第1話

文字数 1,665文字

11月の日曜日の朝、部屋のカーテンを開けた亜紀は、「わあ!」と歓声を上げた。
マンションの3階にある亜紀の部屋から見える景色が、一変していた。
亜紀の部屋はバルコニーに面していて、眼下にあるマンションの前庭の先には一部が駐車場になった空き地が広がり、その向こうの一段高くなったところに建っている家々の敷地にある木々が色付いていた。
小春日和といえる秋晴れの日差しの栄養をたっぷり吸い込んだように、木の葉が黄金色に近いほどの輝きを見せていた。
桜の木は緑から赤へのグラデーション。春に白い花を咲かせる白モクレンといちょうは、黄緑色に変化していた。
まるで、世界に黄葉という魔法がかけられているようだった。

亜紀は中学2年生で、毎日部活で忙しく、朝練があるので朝窓の外を眺める余裕もなく、バタバタと登校していた。
きのう土曜日も朝から部活があったが、今日は一日休みなので久しぶりに朝、窓の外の景色を堪能できた。
自分の名前と同じ音の秋は、一番好きな季節だった。
特に、ヴェルレーヌの詩句にある、悲しみを美しく奏でるヴァイオリンの音色を空中に描いたような黄葉は大好きだった。
散りゆく葉の悲しみが、最も美しい色彩を生み出している。
散ることは滅びや死を連想させるが、黄葉の美しさによって、そこには滅びの先の希望が感じられる。春になるとまた、新緑となって生まれてくるという希望が。
そうして、木々は新緑→濃緑→黄葉→落葉というサイクルを通して、生々流転のカラフルな絵巻を展開する。
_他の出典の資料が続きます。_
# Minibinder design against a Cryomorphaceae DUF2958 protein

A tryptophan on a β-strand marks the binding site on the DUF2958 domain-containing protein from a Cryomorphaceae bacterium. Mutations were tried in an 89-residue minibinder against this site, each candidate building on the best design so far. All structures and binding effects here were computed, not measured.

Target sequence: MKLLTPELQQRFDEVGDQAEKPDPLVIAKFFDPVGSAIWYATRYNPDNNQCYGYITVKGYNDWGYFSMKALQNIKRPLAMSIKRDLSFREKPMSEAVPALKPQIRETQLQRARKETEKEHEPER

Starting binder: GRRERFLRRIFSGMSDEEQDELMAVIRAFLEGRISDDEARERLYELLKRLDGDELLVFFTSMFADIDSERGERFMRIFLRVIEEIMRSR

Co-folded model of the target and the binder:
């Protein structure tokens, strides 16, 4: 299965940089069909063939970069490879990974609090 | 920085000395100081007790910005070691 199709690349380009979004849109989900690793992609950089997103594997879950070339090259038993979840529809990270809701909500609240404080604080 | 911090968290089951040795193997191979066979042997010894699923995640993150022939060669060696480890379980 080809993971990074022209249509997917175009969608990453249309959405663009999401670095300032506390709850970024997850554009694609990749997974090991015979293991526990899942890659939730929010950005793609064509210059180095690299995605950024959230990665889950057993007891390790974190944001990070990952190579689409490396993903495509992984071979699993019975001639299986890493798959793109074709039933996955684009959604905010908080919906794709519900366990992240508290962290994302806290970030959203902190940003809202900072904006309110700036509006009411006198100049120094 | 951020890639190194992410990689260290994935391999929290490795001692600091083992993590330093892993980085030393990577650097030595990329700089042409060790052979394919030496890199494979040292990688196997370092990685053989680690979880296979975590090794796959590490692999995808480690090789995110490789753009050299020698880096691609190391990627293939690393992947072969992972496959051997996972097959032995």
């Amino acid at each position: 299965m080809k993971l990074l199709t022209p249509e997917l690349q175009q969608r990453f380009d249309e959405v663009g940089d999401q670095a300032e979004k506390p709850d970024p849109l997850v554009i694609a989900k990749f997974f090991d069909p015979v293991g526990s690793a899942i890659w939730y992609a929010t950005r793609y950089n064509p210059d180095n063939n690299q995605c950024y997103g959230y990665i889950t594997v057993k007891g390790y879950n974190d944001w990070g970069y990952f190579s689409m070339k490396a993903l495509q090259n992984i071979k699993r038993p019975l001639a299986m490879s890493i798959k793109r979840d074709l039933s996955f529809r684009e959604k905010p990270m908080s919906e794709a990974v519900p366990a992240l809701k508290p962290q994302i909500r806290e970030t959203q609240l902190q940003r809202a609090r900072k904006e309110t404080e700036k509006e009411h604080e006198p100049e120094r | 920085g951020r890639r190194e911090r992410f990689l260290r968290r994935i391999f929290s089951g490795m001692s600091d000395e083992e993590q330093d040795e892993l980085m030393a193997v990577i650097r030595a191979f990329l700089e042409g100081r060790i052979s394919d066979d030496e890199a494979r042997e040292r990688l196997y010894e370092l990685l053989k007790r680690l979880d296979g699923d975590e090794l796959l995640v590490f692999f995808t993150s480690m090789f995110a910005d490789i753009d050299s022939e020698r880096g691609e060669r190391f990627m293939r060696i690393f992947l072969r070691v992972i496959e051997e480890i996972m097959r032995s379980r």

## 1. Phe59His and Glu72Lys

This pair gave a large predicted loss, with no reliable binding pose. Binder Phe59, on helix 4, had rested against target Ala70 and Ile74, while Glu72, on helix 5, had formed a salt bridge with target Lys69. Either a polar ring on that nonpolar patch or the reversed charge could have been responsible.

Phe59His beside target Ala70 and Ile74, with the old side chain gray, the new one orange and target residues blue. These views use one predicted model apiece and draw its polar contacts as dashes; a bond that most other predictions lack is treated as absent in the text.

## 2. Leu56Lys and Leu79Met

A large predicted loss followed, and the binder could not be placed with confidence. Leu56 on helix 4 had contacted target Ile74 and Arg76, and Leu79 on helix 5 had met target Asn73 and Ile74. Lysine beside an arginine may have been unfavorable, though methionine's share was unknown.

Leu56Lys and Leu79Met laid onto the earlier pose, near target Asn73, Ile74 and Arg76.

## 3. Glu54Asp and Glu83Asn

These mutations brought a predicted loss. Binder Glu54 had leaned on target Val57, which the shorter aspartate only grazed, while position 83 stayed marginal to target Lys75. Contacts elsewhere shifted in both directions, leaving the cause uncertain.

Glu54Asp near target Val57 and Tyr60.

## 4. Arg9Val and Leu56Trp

気温が8℃以下になると紅葉が始まり、日中との気温差が大きいほどきれいに色付くという。そういえばこのところ朝晩めっきり冷えているが、昼間は20℃くらいまで上がって暖かかった。
それが黄葉には好条件ということなのかと、亜紀は目の前の風景を見て納得した。

さっきから窓の外の景色を見るたびに何かの気配を感じてハッとするのだったが、少しして亜紀はその原因に思い当たった。
白モクレンの大木の横に小さく佇む低木が赤茶色になっていて、その大きさや色合いが人か動物を思わせるのだった。
赤茶色の服を着た人が、そこにいるような気がした。
亜紀はふと、幼稚園児だった頃の弟の言葉を思い出した。
「木も、洋服を着替えるんだね」
弟の和志とは7歳年が離れていて、亜紀は弟の無邪気な発言に、ときおり母親と一緒になって笑った。
「今日、和ちゃんが着ているトレーナー、赤茶色であの木の色に似てるね」
と亜紀が指摘すると、和志は得意げに「じゃあ、あの木がボクの真似をしたんだ」と言った。
それを聞いて、母親は可笑しさと可愛さが入り混じったように朗らかに笑い、亜紀も母親に寄り添うように笑い声を上げた。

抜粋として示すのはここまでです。